• [TASK DIRECTIONS]
In the entries below, find each line with the string "packing" and copy it.

=== Begin Enclosure ===

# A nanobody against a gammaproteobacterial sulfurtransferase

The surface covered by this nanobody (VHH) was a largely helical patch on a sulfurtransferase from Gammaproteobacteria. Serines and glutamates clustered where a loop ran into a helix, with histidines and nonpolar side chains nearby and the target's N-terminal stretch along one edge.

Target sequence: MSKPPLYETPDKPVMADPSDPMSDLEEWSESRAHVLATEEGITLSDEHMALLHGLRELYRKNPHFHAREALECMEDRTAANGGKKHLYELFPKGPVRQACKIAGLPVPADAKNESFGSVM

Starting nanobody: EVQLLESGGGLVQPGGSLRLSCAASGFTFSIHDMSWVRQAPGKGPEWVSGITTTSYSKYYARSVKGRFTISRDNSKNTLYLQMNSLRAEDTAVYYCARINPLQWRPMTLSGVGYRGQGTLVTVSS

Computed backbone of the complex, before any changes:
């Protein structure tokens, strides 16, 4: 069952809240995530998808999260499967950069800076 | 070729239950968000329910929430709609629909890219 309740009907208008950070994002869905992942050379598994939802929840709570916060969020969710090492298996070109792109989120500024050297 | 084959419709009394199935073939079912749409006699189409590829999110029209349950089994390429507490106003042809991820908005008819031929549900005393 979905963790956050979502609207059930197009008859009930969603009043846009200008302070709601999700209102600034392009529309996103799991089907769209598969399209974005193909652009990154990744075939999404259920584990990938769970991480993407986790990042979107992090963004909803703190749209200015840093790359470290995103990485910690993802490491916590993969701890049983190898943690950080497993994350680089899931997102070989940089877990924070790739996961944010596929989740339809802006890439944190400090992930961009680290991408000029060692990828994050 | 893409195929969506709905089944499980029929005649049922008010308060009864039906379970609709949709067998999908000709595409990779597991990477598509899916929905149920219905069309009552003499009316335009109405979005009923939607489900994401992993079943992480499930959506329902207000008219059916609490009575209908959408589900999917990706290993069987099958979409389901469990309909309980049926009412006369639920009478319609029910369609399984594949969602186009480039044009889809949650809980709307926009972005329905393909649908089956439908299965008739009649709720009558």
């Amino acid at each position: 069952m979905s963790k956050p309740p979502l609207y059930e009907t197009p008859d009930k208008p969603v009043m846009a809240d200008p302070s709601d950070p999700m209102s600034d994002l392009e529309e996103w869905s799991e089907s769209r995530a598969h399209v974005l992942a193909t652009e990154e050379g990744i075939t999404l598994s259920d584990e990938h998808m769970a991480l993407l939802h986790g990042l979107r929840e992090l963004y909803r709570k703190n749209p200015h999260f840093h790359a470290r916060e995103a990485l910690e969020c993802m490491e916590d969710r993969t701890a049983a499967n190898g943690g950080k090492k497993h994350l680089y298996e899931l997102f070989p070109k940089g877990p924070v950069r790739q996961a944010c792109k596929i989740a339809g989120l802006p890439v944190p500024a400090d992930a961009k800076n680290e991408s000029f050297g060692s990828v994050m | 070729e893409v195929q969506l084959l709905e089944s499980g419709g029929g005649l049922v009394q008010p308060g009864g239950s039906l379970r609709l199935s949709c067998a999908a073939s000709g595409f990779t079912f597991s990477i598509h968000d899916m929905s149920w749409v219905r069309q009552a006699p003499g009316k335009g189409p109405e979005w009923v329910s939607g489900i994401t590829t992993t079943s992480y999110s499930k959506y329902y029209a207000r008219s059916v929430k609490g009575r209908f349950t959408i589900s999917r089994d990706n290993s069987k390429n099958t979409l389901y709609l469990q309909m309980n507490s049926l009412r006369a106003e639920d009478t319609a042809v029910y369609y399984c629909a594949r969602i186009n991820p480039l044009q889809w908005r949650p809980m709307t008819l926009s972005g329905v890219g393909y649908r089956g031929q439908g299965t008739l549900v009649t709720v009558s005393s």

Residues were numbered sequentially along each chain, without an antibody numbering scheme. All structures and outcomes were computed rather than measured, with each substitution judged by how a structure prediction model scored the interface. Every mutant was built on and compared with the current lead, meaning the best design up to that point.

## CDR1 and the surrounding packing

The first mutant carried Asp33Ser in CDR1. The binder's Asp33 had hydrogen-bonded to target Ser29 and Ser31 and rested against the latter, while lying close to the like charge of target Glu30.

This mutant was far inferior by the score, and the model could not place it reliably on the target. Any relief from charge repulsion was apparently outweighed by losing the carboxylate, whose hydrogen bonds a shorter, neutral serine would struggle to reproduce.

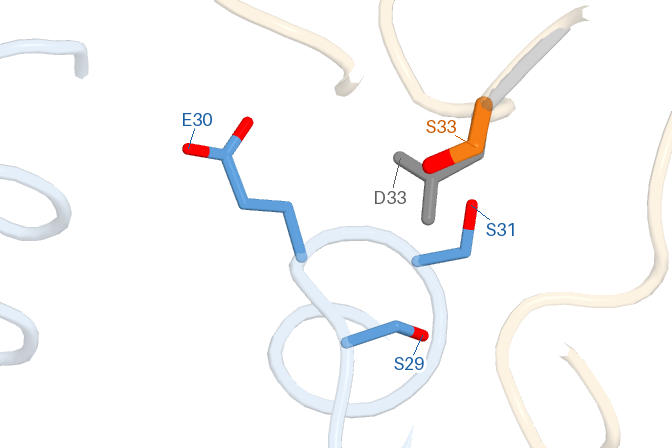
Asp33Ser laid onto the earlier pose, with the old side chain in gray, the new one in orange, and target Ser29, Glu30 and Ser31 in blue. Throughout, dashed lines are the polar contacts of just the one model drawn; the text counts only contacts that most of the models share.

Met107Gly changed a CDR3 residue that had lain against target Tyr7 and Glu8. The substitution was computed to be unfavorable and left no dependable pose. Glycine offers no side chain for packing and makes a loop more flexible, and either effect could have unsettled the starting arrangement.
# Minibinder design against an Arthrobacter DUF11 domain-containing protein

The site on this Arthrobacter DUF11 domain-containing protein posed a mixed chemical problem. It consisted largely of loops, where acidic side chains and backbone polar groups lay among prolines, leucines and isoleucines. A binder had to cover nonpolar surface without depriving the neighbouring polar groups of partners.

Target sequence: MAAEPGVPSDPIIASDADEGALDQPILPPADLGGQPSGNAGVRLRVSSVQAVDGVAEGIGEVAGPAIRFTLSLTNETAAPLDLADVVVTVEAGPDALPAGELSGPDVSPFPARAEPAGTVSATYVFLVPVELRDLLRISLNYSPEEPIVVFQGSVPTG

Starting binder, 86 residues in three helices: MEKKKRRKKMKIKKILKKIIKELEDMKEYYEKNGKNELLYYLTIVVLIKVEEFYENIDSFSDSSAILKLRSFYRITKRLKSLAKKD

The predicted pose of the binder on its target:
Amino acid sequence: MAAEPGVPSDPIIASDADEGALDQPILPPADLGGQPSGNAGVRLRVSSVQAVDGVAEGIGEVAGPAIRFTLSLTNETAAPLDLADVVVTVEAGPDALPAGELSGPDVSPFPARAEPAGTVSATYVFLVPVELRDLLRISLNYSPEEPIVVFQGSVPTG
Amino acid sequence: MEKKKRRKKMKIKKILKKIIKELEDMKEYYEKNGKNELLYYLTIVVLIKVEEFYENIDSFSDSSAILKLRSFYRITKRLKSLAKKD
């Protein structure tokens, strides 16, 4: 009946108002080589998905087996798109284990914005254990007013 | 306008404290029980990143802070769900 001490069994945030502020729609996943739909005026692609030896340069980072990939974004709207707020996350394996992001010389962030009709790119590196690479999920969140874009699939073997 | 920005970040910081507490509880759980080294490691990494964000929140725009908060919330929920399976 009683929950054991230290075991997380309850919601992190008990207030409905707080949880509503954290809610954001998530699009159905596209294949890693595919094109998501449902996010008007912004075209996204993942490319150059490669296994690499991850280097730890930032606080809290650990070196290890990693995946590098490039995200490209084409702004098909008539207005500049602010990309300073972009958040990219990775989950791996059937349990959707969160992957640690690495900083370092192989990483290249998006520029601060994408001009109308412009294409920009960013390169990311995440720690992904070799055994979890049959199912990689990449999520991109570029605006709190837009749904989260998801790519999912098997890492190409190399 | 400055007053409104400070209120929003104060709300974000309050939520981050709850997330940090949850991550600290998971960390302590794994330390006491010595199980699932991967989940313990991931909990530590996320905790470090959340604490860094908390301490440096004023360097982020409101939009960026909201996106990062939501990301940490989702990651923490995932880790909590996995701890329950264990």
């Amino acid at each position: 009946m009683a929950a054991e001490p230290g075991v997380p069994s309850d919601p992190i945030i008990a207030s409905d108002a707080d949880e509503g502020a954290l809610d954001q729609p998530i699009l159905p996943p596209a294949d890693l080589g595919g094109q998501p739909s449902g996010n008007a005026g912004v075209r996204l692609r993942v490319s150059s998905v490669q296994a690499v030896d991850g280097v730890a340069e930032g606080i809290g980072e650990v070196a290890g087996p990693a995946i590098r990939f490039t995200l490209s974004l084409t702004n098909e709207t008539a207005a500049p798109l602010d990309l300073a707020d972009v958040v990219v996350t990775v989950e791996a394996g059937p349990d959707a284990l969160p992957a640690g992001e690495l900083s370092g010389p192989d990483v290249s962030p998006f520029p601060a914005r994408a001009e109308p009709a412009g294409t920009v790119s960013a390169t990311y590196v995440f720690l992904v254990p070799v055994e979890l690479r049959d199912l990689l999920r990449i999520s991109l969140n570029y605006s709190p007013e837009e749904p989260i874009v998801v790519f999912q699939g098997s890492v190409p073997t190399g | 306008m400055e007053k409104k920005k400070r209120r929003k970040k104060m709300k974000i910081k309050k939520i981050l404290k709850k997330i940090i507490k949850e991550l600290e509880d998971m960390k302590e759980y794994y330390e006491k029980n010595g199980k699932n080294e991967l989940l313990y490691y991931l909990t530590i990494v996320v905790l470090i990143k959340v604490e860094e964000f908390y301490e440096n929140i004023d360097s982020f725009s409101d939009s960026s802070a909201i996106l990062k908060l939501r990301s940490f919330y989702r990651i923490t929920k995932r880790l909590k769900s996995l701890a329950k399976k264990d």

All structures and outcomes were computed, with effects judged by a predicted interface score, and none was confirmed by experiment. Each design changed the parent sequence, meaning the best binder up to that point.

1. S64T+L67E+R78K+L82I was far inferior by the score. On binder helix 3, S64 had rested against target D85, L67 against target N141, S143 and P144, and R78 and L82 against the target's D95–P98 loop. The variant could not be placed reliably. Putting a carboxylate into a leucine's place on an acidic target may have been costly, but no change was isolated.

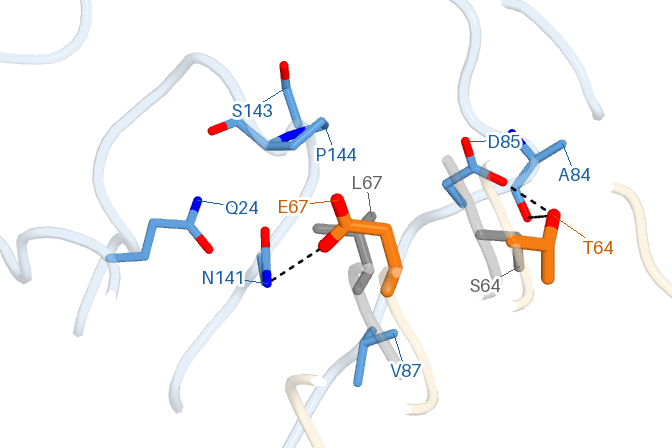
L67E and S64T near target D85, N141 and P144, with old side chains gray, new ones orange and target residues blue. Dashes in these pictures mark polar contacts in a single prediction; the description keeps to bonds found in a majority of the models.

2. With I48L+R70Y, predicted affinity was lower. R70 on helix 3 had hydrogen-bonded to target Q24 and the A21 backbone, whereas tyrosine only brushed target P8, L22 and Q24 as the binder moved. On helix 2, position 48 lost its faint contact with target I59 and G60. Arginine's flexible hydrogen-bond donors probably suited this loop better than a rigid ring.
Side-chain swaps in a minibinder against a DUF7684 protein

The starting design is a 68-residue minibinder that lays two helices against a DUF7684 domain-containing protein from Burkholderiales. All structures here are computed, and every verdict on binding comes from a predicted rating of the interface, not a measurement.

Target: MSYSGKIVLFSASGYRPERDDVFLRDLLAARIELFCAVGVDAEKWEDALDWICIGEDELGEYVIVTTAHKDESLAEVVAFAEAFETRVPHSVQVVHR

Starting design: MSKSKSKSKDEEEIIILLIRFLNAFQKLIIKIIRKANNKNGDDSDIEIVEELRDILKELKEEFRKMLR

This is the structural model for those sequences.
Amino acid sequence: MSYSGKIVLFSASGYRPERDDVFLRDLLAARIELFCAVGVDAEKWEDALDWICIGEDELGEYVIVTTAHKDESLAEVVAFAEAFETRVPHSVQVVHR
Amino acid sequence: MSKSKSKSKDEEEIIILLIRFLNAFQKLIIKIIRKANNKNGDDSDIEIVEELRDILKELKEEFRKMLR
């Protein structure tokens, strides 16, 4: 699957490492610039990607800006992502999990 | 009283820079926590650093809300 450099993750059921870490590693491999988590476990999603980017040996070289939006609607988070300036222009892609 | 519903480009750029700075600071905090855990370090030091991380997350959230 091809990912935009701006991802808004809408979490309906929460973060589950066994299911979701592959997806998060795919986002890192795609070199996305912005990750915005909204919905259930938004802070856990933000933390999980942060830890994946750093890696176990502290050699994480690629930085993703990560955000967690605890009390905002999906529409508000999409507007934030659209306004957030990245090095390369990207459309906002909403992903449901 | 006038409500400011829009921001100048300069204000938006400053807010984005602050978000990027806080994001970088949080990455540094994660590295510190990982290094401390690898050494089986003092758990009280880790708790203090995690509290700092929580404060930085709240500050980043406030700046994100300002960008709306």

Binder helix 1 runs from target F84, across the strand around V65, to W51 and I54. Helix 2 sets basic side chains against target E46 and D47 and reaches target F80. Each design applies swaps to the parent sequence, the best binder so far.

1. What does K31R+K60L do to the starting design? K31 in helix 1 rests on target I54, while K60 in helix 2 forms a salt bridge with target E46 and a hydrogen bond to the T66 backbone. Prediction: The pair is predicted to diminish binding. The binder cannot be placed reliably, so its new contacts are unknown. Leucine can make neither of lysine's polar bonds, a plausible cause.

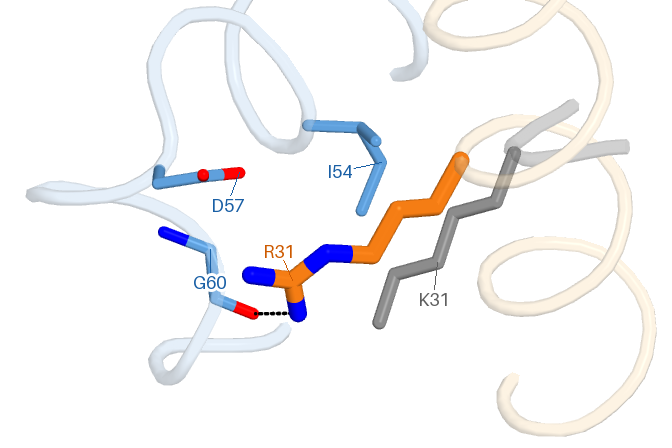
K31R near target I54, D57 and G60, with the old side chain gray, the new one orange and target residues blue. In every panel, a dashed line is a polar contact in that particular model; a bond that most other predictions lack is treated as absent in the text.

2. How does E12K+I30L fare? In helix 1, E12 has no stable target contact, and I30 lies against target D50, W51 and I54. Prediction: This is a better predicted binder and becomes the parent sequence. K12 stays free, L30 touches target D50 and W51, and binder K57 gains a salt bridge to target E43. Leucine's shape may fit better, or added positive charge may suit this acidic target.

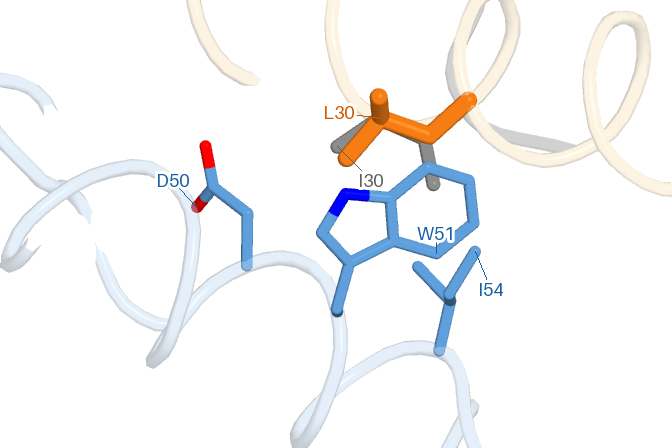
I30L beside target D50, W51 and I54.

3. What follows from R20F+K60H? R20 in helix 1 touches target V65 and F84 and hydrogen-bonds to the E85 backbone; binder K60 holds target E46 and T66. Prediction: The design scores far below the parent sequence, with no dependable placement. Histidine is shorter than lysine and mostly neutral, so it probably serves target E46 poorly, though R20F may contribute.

=== End Enclosure ===

• [EXPECTED OUTPUT]
## CDR1 and the surrounding packing
Met107Gly changed a CDR3 residue that had lain against target Tyr7 and Glu8. The substitution was computed to be unfavorable and left no dependable pose. Glycine offers no side chain for packing and makes a loop more flexible, and either effect could have unsettled the starting arrangement.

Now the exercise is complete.